Andere verweisen auf den teilweise dramatischen Wertverlust von Kryptowährungen. Das deute darauf hin, dass sie keine Bedrohung mehr für die Zentralbanken darstellten.
Die Banken selbst waren alles andere als begeistert. Der Europäische Bankenverband befürchtet, dass die Schaffung eines solchen Systems zu einem Bank-Run führen könnte: Bankkunden würden den digitalen Euro mit ihrem regulären Euro kaufen, da sie ihn in Krisenzeiten als sicheren Hafen betrachten würden. Vor diesem Hintergrund wird angenommen, die EZB könnte erwägen, die Summe digitaler Euro, die von einer Person gehalten werden kann, zu begrenzen - etwa auf 3000 €.
Wie geht es weiter?
Die Europäische Kommission hat vorgeschlagen, dass ein digitaler Euro bis 2026 oder 2027 als Zahlungsmittel zugelassen werden könnte. Doch bis dahin ist es noch ein weiter Weg.
Die Finanzminister der Eurogruppe debattieren seit zwei Jahren über das Thema. Einige haben befürchten, sie könnten die Einführung eines digitalen Euro für die Bürger in der gesamten Union kaum rechtfertigen, da die bestehenden Online- und digitalen Zahlungssysteme beliebt sind und bereits gut funktionieren.

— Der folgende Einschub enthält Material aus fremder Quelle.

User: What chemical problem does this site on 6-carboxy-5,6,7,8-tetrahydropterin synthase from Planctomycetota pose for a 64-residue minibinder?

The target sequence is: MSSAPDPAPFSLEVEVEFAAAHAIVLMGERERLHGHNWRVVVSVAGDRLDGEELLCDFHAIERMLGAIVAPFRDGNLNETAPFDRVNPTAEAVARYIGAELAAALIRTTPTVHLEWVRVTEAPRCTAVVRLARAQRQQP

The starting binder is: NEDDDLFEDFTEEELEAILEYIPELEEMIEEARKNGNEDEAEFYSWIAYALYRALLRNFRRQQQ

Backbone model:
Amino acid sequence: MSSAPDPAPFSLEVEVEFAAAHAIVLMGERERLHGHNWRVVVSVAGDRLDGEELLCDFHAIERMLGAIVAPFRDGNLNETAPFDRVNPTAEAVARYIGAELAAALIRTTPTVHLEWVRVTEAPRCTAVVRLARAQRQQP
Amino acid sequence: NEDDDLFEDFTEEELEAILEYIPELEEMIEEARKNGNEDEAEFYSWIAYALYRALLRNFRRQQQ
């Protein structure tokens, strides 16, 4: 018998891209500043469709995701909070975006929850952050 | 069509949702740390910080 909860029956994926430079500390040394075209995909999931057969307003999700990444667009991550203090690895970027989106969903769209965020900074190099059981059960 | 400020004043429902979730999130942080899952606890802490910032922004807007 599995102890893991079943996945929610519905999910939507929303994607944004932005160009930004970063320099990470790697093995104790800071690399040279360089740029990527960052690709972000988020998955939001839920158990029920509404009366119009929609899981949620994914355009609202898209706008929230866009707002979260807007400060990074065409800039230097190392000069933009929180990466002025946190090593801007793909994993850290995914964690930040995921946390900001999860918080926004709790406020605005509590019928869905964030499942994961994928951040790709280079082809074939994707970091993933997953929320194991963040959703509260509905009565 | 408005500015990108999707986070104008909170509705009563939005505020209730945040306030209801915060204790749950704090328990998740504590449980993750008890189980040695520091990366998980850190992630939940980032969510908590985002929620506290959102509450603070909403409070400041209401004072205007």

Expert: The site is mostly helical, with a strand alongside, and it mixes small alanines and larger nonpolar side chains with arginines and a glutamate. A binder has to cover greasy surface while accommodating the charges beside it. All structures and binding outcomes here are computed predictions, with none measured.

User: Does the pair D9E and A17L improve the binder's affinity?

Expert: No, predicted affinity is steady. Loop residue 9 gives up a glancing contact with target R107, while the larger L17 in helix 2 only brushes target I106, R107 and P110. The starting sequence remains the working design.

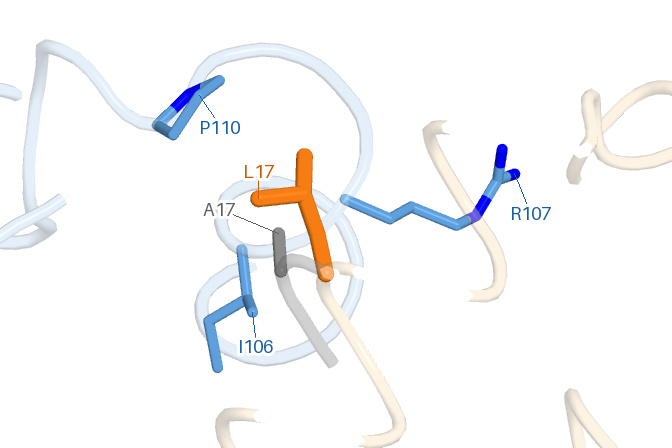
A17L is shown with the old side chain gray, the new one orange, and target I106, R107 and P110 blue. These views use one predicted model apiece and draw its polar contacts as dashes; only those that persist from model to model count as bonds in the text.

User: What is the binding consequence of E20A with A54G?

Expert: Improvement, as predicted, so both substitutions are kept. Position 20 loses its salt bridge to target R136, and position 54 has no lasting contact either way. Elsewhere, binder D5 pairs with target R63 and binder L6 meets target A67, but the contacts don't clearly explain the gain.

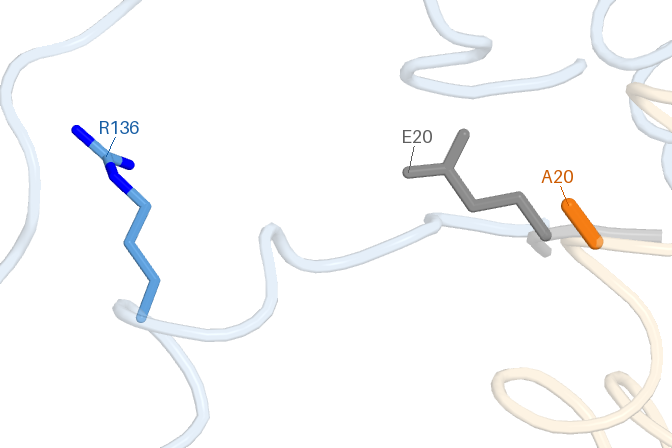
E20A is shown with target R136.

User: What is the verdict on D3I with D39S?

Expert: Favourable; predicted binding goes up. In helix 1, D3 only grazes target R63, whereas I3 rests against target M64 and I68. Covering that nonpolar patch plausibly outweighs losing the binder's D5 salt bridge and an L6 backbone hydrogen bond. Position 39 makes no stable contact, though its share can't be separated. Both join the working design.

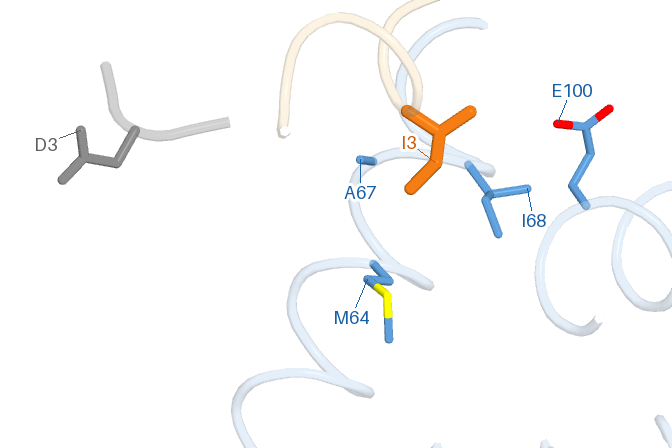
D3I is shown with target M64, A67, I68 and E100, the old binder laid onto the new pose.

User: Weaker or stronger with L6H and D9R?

Wenn der Gesetzesentwurf auf breite Zustimmung stößt und es keine größeren Widerstände gibt, wird die Europäische Zentralbank entscheiden, ob sie das Projekt weiter vorantreibt oder nicht. Nach ihren Angaben würde die nächste Phase "die Entwicklung integrierter Dienste sowie die Durchführung von Tests und möglichen Live-Experimenten eines digitalen Euro umfassen. Diese Phase könnte etwa drei Jahre dauern."
Dieser Beitrag wurde aus dem Englischen adaptiert.